Sterling steadies after loss of UK AAA credit rating
The pound stabilised on Monday after a sharp fall over the weekend after the loss of the UK's top AAA credit rating.
Having fallen to a two-and-a-half year low against the dollar and a 16-month low against the euro at lunchtime, sterling recovered in late trading.
Longer-term, analysts expect the fall in value of the pound to continue. It has lost about 7% of its value against the dollar and euro this year.
On Friday, ratings agency Moody's cut the UK's credit rating.
The value of sterling has been edging down for several weeks following concerns about the worsening outlook for the UK economy and suggestions that policymakers would be comfortable with a weaker pound.
During early trading on Monday, sterling dropped as low as $1.5069 against the dollar, before recovering to $1.514. Against the euro, the pound hovered around 16-month lows with the pound worth 1.148 euros.
Data from the US Commodity Futures Trading Commission shows that speculators continue to sell in the hope it will fall further and they can buy it back cheaper in the future.
Moody's downgrade from AAA to AA1 included a warning that growth would "remain sluggish" over the next few years.
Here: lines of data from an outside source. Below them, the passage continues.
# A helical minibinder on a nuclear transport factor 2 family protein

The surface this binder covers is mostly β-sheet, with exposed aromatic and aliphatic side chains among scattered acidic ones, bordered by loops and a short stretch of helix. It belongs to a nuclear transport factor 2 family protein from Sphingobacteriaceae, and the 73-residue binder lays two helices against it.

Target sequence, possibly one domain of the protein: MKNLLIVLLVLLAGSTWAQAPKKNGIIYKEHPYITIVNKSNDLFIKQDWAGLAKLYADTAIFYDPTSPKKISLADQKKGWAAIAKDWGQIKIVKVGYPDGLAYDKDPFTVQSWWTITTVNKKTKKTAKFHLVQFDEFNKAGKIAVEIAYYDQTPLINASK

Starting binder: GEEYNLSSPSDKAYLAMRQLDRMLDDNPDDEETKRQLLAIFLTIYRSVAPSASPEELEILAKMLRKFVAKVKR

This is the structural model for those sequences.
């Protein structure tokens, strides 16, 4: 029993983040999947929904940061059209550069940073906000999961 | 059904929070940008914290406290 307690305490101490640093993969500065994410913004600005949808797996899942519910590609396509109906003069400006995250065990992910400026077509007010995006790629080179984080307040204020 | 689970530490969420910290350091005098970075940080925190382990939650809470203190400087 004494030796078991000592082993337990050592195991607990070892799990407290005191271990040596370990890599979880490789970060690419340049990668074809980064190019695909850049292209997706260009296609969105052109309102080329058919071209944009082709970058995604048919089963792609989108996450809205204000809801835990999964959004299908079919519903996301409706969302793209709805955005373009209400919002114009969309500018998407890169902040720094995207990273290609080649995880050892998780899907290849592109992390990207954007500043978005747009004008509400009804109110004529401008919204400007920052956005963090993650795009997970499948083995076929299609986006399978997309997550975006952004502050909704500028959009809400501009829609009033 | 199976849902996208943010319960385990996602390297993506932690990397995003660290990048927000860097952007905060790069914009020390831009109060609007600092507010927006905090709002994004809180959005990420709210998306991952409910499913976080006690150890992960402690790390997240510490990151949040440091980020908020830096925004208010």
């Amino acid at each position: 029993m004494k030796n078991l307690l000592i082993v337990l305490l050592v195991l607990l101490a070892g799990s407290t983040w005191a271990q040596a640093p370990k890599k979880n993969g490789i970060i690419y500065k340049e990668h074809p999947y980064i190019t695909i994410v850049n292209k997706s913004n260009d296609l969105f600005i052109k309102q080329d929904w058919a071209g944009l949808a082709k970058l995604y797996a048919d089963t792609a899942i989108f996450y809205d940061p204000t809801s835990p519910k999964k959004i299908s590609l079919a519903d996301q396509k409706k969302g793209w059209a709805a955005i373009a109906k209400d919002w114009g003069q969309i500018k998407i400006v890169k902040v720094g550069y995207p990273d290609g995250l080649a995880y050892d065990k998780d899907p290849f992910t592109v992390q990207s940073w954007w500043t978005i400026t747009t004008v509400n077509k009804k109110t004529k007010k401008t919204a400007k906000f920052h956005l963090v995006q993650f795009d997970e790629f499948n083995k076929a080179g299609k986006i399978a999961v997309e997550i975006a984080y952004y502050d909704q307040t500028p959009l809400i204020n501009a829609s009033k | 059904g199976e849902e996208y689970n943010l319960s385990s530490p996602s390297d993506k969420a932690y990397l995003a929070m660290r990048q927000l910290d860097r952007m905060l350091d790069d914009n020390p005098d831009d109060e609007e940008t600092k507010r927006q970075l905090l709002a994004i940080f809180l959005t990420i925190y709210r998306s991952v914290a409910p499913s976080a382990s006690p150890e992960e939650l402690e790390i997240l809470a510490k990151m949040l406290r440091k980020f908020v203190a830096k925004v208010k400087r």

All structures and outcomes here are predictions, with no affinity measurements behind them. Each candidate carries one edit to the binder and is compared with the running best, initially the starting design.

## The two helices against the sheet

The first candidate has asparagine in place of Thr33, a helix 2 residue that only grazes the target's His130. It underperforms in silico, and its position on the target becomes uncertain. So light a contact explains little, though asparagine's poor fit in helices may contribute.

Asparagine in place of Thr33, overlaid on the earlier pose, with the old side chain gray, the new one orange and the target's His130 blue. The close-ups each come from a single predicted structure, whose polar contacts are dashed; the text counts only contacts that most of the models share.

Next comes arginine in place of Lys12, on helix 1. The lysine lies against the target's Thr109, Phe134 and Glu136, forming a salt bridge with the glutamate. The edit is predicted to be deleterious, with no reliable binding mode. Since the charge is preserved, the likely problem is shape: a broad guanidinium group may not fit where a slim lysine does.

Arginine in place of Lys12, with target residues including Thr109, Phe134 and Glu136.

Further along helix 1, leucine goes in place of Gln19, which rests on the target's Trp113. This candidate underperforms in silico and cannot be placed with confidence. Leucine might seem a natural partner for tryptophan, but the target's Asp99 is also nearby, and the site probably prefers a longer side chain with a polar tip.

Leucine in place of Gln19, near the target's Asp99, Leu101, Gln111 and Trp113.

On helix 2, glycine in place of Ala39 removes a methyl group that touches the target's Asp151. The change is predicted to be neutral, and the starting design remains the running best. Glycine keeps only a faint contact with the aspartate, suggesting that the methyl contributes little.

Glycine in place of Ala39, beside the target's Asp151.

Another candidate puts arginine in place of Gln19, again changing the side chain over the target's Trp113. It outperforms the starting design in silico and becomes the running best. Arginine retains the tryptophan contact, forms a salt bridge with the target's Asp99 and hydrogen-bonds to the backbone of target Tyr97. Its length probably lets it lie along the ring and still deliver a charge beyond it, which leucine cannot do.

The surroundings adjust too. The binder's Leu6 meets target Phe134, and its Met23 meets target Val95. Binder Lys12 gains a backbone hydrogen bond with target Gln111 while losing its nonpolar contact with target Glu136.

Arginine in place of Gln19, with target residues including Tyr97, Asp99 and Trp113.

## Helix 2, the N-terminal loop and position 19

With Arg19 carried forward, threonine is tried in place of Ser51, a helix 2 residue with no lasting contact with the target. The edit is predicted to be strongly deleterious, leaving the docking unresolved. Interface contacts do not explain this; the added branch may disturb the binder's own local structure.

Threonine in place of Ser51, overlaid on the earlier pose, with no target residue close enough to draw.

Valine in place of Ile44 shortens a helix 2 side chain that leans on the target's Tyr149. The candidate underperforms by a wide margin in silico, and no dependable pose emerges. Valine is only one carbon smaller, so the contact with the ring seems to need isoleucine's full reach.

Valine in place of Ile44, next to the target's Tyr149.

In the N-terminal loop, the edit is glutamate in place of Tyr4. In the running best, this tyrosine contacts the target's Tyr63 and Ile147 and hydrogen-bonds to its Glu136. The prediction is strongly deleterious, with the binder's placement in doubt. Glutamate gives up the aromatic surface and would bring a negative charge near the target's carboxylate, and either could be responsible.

The agency said the government's debt reduction programme faced significant "challenges".
The two other main rating's agencies, S&P and Fitch, warned last year that their own AAA rating might be downgraded if the UK's economy did not improve.
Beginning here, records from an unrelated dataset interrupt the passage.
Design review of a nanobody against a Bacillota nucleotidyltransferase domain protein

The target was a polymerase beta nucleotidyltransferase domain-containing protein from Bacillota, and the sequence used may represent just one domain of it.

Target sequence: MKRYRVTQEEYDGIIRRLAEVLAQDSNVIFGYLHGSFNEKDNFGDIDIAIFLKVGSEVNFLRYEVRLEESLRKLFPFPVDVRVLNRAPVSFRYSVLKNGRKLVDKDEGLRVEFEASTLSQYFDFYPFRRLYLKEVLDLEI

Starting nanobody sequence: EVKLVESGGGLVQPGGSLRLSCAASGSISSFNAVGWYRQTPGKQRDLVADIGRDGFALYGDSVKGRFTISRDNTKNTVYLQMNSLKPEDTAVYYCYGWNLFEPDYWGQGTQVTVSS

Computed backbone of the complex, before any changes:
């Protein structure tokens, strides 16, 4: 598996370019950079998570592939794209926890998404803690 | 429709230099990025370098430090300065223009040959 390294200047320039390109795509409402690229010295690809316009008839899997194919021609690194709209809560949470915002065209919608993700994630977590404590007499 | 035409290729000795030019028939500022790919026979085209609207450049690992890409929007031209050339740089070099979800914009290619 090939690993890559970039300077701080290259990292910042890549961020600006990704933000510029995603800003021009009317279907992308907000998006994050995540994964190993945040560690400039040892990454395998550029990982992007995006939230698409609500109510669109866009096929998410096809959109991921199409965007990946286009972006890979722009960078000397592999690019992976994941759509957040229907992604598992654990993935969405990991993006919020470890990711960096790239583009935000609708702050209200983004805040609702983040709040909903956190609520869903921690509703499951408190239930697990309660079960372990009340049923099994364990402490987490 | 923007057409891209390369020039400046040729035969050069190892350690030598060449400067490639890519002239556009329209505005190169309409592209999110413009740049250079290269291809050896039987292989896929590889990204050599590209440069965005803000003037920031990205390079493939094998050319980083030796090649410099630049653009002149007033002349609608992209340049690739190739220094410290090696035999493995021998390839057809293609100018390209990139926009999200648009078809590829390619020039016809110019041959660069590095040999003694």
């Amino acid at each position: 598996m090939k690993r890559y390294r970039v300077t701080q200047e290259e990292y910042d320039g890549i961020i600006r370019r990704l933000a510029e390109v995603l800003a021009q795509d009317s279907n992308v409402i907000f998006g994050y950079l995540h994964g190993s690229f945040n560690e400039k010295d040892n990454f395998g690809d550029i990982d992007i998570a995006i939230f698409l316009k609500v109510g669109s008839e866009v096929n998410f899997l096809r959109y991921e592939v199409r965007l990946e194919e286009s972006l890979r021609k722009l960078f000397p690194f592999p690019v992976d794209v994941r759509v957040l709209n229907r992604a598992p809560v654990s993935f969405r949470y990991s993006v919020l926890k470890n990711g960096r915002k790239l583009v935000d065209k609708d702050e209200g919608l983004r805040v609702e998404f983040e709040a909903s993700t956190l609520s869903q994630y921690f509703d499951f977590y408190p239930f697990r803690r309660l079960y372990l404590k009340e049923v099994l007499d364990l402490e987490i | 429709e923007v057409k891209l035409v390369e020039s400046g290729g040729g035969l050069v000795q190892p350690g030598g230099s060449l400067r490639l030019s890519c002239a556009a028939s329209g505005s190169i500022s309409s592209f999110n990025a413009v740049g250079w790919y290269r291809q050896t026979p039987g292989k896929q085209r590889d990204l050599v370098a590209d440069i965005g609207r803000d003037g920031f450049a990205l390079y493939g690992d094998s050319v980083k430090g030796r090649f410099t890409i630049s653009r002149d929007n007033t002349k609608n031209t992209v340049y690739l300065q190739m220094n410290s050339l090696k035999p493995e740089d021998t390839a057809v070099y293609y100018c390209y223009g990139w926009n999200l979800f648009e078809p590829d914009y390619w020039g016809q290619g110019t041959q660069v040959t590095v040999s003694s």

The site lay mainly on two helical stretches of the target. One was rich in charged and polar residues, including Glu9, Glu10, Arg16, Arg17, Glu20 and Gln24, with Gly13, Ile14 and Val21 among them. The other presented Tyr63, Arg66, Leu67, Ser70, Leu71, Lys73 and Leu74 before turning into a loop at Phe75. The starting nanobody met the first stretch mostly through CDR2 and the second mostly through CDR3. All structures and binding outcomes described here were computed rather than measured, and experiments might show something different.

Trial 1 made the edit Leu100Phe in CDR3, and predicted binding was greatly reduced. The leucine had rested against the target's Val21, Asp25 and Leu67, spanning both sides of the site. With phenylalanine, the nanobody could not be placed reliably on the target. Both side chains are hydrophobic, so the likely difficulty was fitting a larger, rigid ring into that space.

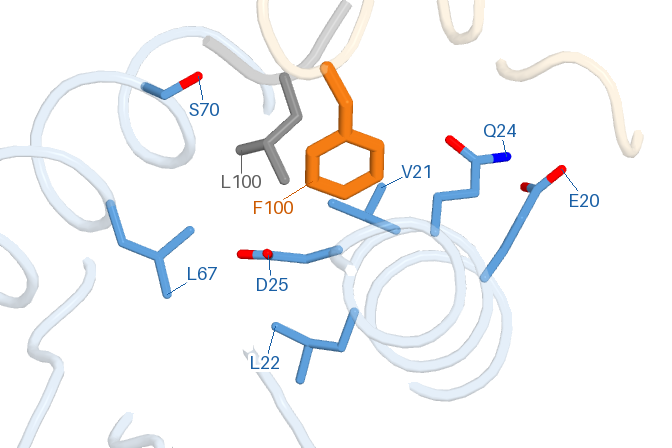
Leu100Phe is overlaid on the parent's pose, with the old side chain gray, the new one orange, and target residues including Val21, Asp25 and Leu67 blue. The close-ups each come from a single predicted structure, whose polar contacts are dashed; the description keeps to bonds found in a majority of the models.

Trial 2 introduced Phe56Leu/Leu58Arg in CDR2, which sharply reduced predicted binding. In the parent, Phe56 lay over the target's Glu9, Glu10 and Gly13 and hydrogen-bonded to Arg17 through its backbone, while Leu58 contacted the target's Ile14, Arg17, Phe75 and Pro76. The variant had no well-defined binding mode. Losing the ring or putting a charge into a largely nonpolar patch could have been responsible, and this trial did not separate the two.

Speaking in response to an urgent question in the House of Commons, Chancellor George Osborne said the government had to continue with its austerity plans or risk further downgrades.
"Ultimately that is the choice for Britain: we can either abandon our efforts to deal with our debt problems and make a difficult situation very much worse, or we can redouble our efforts to overcome our debts
In reply, shadow chancellor Ed Balls said it was time for a new economic approach.
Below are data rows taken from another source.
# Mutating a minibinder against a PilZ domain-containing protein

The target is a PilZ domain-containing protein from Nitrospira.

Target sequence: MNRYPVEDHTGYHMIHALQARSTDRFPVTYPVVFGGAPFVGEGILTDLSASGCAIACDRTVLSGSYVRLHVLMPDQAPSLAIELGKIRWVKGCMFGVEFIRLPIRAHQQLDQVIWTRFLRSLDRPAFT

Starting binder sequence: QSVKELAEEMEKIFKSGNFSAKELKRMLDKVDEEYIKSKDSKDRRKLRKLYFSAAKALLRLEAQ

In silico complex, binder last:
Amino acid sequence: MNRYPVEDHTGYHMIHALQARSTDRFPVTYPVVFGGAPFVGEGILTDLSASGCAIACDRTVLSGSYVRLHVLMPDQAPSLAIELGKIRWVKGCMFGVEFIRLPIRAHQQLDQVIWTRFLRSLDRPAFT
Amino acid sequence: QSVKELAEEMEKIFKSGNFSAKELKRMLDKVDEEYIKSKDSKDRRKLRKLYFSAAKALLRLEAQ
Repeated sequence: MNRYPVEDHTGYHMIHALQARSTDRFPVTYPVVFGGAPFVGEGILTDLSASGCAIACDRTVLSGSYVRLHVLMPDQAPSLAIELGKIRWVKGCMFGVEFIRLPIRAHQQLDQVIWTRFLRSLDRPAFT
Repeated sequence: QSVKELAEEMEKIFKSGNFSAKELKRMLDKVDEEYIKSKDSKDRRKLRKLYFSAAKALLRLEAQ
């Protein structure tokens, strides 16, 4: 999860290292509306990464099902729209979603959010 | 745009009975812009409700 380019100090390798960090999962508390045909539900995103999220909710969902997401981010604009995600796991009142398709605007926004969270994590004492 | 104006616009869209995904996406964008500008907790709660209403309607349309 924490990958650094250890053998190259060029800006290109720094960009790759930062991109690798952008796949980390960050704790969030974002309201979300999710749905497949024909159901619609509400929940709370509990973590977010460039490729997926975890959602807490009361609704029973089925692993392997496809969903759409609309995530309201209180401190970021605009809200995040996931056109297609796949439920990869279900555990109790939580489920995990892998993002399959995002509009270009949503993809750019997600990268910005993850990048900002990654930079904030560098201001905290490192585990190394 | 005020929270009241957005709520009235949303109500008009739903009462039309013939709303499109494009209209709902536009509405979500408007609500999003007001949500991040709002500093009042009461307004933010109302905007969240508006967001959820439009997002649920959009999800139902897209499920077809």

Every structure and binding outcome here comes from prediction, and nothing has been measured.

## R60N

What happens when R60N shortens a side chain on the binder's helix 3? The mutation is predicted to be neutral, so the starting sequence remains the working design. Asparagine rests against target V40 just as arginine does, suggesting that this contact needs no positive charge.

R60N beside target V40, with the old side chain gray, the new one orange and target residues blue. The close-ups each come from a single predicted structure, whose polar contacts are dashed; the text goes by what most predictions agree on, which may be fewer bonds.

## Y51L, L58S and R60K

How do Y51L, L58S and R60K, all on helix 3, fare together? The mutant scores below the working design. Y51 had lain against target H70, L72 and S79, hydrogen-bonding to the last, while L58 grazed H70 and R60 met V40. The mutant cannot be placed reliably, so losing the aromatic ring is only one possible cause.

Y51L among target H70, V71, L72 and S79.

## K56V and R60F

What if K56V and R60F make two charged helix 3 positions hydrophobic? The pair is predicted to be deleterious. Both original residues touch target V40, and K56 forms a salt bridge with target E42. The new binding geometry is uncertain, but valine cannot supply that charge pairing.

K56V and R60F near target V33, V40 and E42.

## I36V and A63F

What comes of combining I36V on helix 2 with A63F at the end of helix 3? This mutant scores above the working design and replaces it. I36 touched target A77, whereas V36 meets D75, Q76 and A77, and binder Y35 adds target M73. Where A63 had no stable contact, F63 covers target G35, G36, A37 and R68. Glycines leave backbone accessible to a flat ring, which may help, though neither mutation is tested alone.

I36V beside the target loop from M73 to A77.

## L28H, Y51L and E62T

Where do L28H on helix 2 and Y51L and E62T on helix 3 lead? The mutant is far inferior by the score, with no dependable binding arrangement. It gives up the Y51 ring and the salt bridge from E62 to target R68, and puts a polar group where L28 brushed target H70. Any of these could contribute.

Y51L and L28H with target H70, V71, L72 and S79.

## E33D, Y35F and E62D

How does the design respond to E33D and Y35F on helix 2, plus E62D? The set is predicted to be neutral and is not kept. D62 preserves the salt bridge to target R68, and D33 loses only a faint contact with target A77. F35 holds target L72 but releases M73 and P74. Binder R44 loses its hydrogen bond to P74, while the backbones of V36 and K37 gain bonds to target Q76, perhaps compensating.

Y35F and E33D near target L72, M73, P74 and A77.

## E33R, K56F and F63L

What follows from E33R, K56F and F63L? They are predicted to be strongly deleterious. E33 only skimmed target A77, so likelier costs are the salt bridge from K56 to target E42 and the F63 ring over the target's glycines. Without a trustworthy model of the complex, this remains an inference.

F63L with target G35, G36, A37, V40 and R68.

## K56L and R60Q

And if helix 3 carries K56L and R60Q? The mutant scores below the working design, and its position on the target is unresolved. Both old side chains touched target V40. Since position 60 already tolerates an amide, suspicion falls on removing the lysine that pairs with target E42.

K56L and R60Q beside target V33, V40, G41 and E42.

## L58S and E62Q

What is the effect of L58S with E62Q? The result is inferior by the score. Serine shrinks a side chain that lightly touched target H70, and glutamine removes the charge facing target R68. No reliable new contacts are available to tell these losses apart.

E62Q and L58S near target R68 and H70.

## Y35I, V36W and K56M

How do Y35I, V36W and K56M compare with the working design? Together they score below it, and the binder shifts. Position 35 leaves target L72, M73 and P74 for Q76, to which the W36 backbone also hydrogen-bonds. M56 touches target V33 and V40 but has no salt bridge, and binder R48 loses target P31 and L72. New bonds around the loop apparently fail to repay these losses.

"The chancellor needs to get out of his denial and get a new plan on growth, the jobs and the deficit that would actually work," he said.
"Or else the prime minister would need to get a new chancellor."
Jim Rogers, a long-time investment partner with George Soros, told the BBC that he expected sterling "to continue to go down further in real terms".
He said he was "not optimistic" about the UK economy, but added that several economies, including Japan and the US, were also in "serious trouble".
On Sunday, Business Secretary Vince Cable dismissed the downgrade as "largely symbolic". Mr Cable likened credit ratings agencies to "tipsters" and part of the "background noise we have to take into account", suggesting they had a "pretty bad record" on economic and corporate forecasting.
He said the US and France had both survived similar cuts to their ratings in the past.
"In terms of the real economy, there is no reason why the downgrade should have any impact... these things do not necessarily affect the real economy but they do reflect the fact that we are going through a very difficult time," he said.
A weaker pound, while making exports cheaper, is also likely to push up the cost of imports and put upward pressure on inflation.
Shadow chief secretary to the Treasury, Rachel Reeves, said if the downgrading affected the value of the pound people could really start to suffer.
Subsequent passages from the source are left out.